_Problem to work on_: Return the run of lines below that opens with the line containing "In the starting model, the" and closes with the line containing "## M15Y/I65M", keeping each one exact.

_Data for review_:
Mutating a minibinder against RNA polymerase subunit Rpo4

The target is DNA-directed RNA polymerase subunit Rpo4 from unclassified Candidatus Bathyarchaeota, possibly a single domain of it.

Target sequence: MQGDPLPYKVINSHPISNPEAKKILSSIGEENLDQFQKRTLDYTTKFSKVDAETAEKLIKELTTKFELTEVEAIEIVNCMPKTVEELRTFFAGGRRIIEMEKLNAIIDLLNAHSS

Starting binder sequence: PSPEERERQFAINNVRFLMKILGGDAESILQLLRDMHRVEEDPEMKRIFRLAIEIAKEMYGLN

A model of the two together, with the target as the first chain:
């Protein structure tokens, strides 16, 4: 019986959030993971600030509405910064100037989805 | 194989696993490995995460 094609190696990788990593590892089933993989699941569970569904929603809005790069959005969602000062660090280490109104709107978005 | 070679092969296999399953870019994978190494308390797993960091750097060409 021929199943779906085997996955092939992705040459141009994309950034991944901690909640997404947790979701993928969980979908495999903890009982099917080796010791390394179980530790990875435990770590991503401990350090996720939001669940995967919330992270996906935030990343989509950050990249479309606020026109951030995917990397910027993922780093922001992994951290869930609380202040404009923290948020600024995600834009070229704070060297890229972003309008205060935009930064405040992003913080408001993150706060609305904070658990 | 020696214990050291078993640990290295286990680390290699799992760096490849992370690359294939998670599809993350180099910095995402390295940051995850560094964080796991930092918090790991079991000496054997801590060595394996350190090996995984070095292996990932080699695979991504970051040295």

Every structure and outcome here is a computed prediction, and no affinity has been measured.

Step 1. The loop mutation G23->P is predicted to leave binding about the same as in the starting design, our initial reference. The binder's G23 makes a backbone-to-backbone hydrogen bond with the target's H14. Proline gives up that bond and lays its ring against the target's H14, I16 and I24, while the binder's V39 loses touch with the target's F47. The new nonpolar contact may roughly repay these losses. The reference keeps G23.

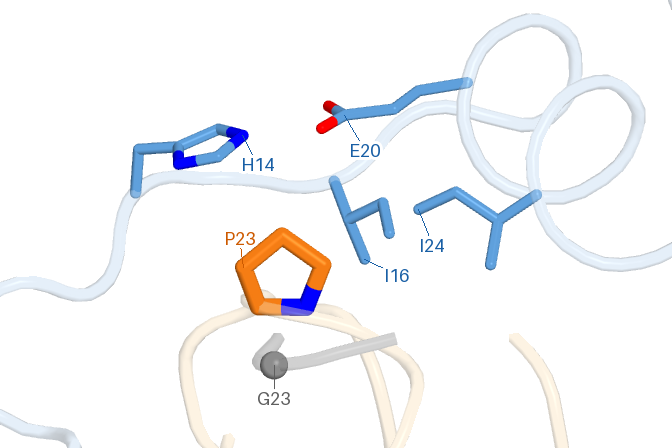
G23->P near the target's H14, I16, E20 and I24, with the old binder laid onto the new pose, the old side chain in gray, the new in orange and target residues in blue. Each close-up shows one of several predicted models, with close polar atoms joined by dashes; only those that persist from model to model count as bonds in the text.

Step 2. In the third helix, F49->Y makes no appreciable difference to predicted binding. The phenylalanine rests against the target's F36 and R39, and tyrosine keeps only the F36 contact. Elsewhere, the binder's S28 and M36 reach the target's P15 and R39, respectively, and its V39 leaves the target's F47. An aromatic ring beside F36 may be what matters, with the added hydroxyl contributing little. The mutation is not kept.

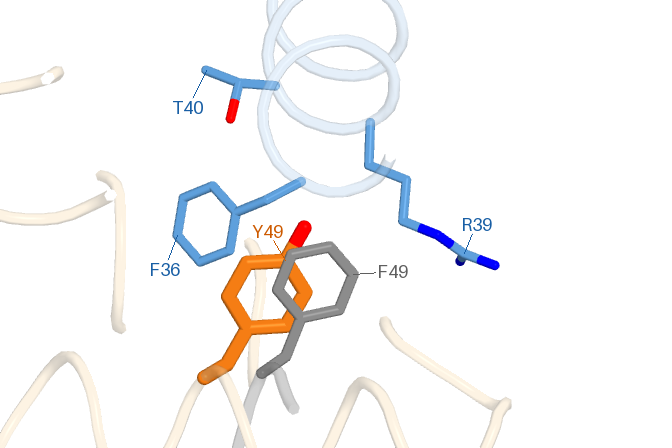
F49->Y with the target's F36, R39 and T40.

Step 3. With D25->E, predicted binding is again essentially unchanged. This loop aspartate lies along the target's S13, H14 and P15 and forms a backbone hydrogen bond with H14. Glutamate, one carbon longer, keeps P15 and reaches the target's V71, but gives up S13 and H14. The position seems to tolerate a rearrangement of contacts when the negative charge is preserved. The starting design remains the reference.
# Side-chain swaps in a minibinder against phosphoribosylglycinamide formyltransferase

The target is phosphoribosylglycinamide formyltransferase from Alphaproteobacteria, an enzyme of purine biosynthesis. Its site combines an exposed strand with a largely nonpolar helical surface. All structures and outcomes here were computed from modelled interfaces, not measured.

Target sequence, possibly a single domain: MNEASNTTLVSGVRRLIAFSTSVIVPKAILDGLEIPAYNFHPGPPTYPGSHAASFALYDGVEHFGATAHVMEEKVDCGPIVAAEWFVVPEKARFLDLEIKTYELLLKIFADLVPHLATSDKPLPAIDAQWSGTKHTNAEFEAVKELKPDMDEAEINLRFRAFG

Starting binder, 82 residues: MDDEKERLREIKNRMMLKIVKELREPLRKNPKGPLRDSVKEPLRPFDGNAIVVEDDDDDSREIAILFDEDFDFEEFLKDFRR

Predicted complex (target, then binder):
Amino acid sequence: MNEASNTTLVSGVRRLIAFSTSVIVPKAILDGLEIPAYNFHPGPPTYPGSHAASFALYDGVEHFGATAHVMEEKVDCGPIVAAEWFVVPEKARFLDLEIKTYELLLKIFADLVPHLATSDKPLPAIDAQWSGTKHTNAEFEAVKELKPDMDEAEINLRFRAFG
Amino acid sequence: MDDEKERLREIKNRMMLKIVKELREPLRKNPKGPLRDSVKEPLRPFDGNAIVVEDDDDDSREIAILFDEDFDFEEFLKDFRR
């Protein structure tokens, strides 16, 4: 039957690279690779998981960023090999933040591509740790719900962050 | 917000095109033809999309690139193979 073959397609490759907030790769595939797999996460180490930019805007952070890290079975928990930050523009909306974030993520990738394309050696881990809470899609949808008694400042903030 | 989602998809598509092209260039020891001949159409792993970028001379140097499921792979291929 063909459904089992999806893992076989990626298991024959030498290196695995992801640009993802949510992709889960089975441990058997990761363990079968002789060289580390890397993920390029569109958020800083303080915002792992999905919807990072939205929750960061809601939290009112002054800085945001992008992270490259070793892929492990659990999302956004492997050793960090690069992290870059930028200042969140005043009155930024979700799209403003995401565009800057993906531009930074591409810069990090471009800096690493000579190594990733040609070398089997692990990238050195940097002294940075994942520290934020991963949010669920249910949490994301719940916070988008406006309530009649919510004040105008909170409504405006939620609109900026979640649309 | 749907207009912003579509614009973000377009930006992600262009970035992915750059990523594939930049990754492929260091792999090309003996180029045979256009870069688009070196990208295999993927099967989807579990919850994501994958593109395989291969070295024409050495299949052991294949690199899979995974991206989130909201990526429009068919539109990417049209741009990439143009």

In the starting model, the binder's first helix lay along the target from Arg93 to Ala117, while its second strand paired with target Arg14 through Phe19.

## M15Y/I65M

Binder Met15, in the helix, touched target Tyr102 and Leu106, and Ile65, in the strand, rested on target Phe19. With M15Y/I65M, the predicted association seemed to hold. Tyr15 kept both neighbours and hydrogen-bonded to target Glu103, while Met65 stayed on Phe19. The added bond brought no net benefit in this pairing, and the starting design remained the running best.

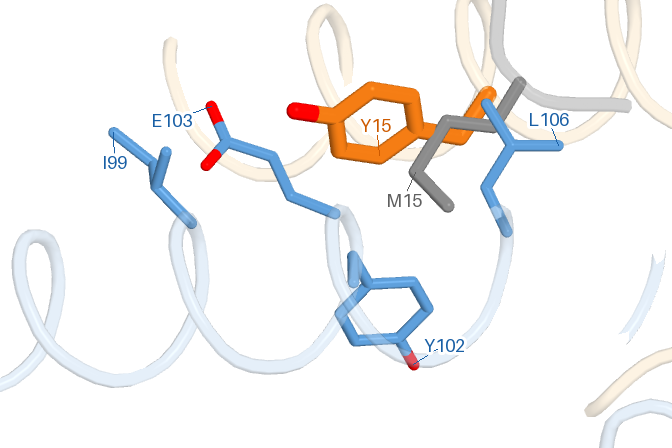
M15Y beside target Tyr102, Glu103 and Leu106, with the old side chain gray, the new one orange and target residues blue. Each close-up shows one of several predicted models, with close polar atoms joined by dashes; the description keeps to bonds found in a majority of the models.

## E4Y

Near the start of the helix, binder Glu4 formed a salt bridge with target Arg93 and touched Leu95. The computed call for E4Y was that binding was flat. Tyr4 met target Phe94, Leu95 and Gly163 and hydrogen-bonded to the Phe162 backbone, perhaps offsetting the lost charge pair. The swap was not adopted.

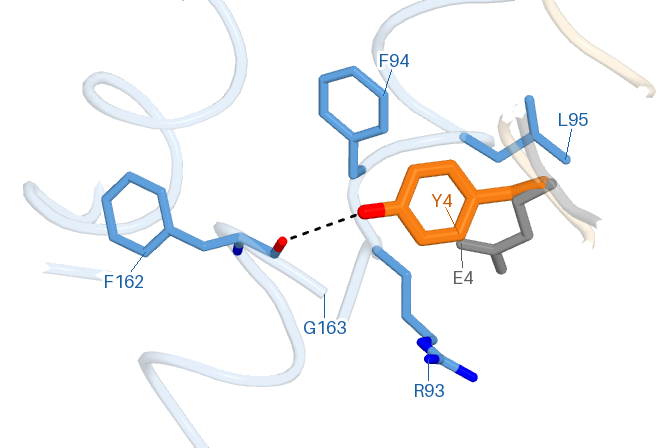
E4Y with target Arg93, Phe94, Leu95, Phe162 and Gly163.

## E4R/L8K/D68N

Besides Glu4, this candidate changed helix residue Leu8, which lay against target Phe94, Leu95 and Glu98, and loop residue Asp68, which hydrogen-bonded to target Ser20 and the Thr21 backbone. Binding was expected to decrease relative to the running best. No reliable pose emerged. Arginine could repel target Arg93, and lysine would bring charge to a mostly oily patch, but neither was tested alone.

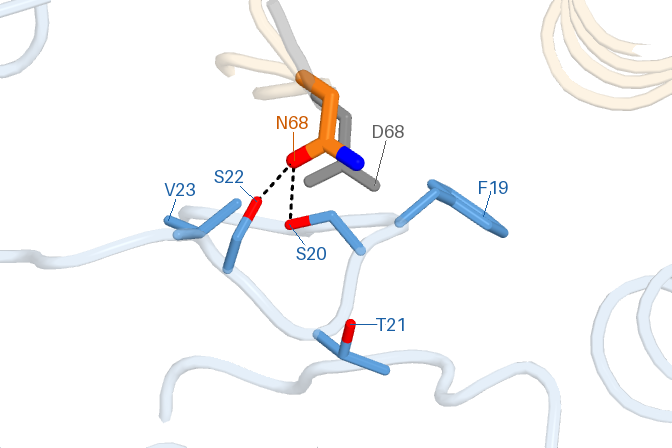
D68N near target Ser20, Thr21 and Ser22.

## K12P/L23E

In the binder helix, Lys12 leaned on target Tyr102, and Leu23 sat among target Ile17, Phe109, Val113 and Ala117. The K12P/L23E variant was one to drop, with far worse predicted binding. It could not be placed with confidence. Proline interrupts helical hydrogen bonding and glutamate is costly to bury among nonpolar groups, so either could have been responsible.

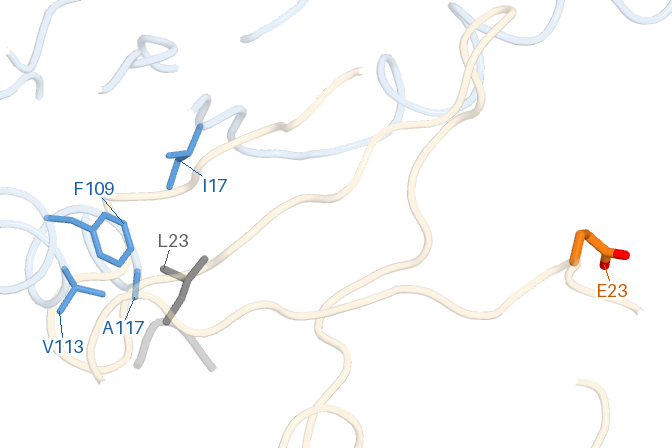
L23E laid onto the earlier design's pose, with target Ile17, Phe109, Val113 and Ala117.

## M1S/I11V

_Answer space_:
In the starting model, the binder's first helix lay along the target from Arg93 to Ala117, while its second strand paired with target Arg14 through Phe19.

## M15Y/I65M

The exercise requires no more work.